(Description of the task): The entries below contain a line with "Lys102 lies in" and a line with "The thing to know about Lys102Ser". Quote exactly those two lines and all lines between them.

====

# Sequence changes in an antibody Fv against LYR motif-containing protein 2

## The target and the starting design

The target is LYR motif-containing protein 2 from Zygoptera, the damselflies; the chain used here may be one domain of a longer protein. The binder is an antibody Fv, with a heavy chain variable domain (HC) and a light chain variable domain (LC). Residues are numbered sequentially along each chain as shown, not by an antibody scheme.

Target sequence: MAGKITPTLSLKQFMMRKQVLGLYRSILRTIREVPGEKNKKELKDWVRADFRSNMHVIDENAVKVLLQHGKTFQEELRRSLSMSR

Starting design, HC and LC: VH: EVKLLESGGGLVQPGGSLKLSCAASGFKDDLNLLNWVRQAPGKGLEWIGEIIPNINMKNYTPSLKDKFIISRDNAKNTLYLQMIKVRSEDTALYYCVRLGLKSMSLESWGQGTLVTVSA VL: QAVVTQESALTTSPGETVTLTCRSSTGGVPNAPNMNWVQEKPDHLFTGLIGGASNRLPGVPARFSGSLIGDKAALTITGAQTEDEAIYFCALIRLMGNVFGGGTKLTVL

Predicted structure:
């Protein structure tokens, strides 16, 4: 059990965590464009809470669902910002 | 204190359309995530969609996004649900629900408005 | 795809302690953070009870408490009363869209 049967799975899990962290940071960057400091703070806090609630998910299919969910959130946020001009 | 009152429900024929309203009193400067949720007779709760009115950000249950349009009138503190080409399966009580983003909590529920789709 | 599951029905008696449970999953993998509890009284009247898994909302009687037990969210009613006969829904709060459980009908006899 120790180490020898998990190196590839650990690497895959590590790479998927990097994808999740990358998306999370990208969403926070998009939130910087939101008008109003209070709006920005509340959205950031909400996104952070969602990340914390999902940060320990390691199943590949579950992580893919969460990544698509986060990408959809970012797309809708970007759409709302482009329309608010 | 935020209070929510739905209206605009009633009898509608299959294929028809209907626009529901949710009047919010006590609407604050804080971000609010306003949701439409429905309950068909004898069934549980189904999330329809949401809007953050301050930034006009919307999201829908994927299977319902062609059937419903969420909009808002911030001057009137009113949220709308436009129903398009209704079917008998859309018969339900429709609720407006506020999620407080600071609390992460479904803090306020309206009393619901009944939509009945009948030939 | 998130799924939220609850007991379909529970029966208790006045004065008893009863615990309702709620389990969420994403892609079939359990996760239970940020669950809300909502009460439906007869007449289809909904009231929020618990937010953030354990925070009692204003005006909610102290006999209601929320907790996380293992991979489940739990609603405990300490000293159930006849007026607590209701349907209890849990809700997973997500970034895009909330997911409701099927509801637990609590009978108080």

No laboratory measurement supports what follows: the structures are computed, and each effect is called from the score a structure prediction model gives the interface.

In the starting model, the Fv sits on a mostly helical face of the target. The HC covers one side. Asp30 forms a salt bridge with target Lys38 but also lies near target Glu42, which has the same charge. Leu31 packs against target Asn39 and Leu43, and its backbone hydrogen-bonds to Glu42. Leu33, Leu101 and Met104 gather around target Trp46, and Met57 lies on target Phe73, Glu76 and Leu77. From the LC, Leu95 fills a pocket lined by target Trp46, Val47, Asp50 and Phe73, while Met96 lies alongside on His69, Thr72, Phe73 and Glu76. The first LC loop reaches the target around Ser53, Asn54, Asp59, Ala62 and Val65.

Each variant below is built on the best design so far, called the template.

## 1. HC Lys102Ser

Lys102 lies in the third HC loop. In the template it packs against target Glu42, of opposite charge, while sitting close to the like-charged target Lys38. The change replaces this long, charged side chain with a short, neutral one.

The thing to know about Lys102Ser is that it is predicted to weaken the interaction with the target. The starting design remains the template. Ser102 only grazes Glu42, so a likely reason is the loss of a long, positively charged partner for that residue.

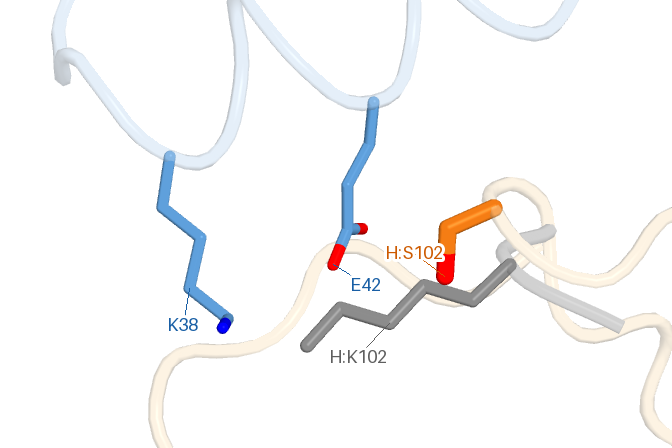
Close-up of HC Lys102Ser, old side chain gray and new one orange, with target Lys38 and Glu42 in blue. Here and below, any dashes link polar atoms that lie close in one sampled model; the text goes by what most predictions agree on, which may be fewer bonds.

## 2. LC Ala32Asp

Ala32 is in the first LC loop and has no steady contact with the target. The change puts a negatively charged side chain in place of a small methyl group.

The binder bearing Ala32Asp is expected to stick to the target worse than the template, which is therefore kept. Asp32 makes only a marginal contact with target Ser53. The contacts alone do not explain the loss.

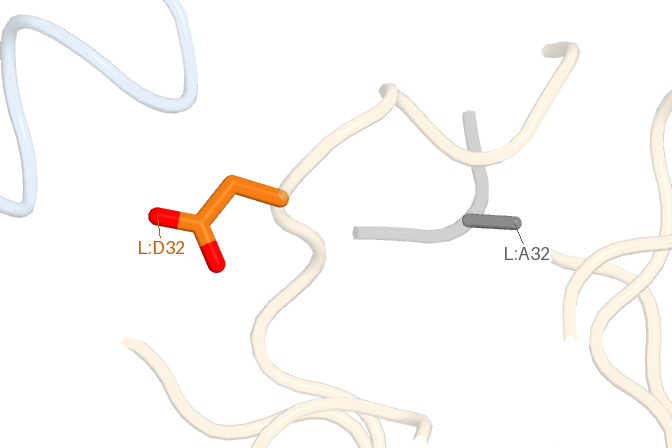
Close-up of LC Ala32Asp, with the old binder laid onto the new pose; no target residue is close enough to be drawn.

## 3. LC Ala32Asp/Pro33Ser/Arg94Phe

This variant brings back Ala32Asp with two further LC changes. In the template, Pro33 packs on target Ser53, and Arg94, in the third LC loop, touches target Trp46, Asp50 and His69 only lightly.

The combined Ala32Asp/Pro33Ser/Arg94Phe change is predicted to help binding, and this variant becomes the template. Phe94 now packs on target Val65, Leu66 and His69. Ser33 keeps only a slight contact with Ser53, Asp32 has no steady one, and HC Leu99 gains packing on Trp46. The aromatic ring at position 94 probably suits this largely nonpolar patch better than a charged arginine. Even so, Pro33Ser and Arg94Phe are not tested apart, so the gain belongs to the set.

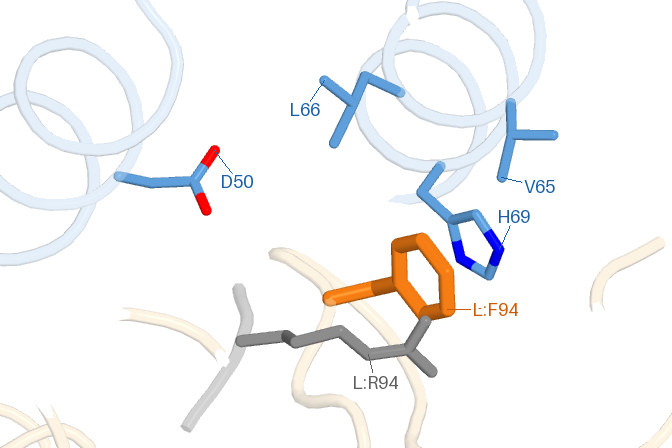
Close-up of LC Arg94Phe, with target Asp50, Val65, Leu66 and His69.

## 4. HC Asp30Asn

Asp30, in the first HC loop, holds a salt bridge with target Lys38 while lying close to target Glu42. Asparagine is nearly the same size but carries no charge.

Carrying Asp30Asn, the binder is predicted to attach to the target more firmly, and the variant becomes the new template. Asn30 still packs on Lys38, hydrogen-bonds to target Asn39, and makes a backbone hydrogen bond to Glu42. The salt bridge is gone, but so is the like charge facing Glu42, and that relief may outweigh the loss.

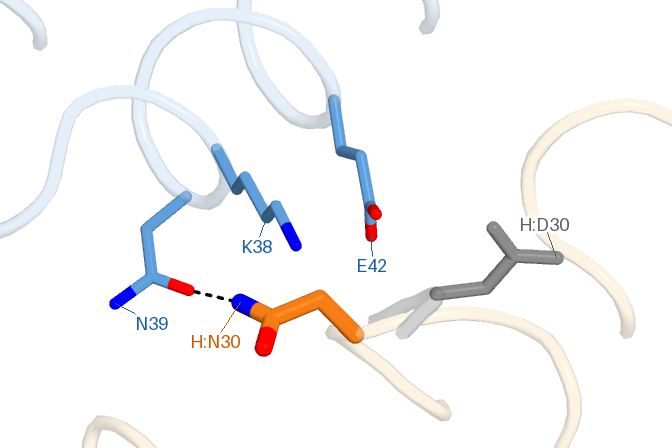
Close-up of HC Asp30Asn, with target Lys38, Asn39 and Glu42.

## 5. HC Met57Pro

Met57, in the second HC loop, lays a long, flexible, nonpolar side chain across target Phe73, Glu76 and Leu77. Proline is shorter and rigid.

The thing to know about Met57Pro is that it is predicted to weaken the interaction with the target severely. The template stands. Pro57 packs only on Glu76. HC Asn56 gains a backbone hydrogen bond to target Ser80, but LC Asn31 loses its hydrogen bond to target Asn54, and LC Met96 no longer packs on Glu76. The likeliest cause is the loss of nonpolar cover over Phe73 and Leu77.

====

(Solved exercise):
Lys102 lies in the third HC loop. In the template it packs against target Glu42, of opposite charge, while sitting close to the like-charged target Lys38. The change replaces this long, charged side chain with a short, neutral one.

The thing to know about Lys102Ser is that it is predicted to weaken the interaction with the target. The starting design remains the template. Ser102 only grazes Glu42, so a likely reason is the loss of a long, positively charged partner for that residue.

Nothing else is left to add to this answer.